In this work, the synthesis, characterization and photophysical properties of rhenium(I) polypyridyl compound, fac-[Re(et-isonic)(NH2phen)(CO)3]PF6, where NH2phen = 5-amino-1,10-phenanthroline and et-isonic = ethyl isonicotinate, are reported. The compound exhibited a broad absorption band around 300–500 nm that by Time-Dependent Density Functional Theory (TD-DFT) corresponds to a mixture of ILNH2phen and MLCTRe→NH2phen transitions and a contribution of the charge transfer transition MLCTRe→et-isonic. Contrary to what is expected, the change of Cl (λmax = 490 and 565 nm; ϕ = 0.002; τ = 0.49 ± 0.07 μs and < 0.020 μs) for et-isonic ligand (λmax = 590 nm; ϕ = 0.003; τ = 0.43 ± 0.03 μs and 0.044 ± 0.014 μs), a π-acceptor ligand, promoted a bathochromic shift of the emission maxima in acetonitrile solution. This distinct behavior can be rationalized in terms of the inversion of the lowest-lying excited state of the usual observed MLCTRe→NN to the unusual MLCTRe→et-isonic.

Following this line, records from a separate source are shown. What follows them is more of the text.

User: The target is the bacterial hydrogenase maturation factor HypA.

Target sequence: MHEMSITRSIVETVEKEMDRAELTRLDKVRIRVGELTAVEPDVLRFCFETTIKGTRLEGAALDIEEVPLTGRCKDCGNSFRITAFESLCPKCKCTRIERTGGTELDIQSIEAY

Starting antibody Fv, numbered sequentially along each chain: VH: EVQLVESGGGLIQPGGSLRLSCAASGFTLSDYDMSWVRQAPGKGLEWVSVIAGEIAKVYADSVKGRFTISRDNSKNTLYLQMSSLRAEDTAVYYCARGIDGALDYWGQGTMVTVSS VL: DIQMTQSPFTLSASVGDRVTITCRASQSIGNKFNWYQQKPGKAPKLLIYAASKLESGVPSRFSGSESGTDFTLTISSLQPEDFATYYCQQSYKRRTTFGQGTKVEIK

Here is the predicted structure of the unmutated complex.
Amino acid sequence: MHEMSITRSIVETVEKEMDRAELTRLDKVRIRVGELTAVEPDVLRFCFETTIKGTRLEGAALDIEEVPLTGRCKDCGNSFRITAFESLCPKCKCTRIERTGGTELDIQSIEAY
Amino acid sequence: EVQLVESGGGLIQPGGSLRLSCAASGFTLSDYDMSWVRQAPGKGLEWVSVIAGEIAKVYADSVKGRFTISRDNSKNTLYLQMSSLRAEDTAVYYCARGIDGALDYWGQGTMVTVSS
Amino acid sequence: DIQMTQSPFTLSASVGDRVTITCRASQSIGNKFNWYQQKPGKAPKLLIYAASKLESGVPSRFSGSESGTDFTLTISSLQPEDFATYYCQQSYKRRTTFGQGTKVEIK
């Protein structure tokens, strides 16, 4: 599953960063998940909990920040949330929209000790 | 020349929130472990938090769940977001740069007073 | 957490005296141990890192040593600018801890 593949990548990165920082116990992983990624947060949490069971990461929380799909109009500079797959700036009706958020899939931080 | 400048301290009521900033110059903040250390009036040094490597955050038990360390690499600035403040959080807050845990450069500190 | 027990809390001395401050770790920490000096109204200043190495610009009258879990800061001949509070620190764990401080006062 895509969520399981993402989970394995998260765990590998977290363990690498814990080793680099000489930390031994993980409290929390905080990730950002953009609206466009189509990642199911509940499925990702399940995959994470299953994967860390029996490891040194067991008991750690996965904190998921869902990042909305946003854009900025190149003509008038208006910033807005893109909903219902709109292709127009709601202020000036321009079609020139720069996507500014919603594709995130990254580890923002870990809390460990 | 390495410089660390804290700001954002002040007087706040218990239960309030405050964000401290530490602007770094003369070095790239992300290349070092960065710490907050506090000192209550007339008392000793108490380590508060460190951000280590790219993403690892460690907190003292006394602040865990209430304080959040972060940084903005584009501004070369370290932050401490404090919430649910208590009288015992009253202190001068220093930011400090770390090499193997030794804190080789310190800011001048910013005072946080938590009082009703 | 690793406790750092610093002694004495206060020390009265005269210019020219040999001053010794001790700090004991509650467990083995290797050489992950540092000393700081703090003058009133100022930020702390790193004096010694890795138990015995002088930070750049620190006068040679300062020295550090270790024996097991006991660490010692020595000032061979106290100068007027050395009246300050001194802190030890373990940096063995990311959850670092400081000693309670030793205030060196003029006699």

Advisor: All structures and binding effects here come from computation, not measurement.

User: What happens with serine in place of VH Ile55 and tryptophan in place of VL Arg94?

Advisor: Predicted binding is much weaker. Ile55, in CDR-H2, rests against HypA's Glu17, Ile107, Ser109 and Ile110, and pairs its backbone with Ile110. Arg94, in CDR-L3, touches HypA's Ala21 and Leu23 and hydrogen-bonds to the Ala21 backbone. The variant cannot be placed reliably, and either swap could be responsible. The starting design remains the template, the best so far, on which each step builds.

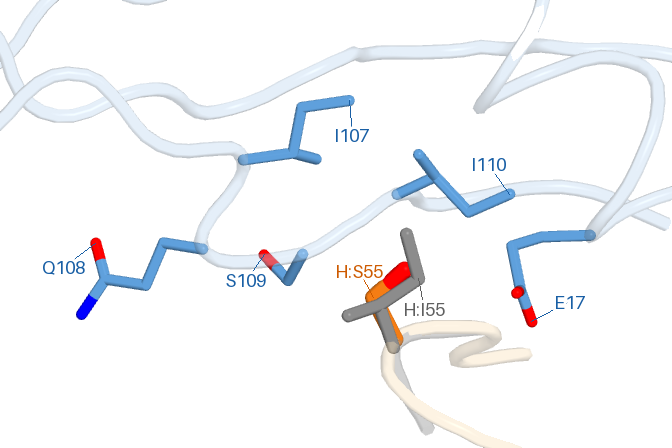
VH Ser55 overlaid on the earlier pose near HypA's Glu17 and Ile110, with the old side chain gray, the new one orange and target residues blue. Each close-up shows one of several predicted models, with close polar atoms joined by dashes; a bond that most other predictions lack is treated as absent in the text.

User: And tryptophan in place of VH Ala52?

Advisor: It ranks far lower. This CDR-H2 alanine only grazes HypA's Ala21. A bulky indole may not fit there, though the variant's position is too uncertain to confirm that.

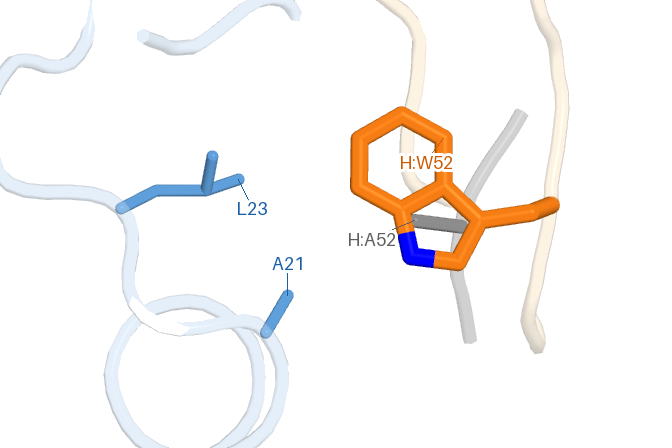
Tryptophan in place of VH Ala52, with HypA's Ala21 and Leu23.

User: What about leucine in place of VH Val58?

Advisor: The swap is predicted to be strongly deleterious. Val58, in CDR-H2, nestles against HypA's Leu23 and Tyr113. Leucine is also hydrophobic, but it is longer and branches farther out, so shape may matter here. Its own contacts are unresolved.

On the other hand, the contribution of ligand-based excited state in the deactivation process cannot be ruled out. Additionally, as a triplet emitter, a high quantum yield for the singlet oxygen generation (0.50 ± 0.03) can be associated with either, 3MLCT or a 3LC state. The photophysics ally to the higher singlet oxygen generation reported herein provides new fundamental insights into the understanding of substituent groups on the polypyridyl ligands that are relevant to the practical development of the scientific field.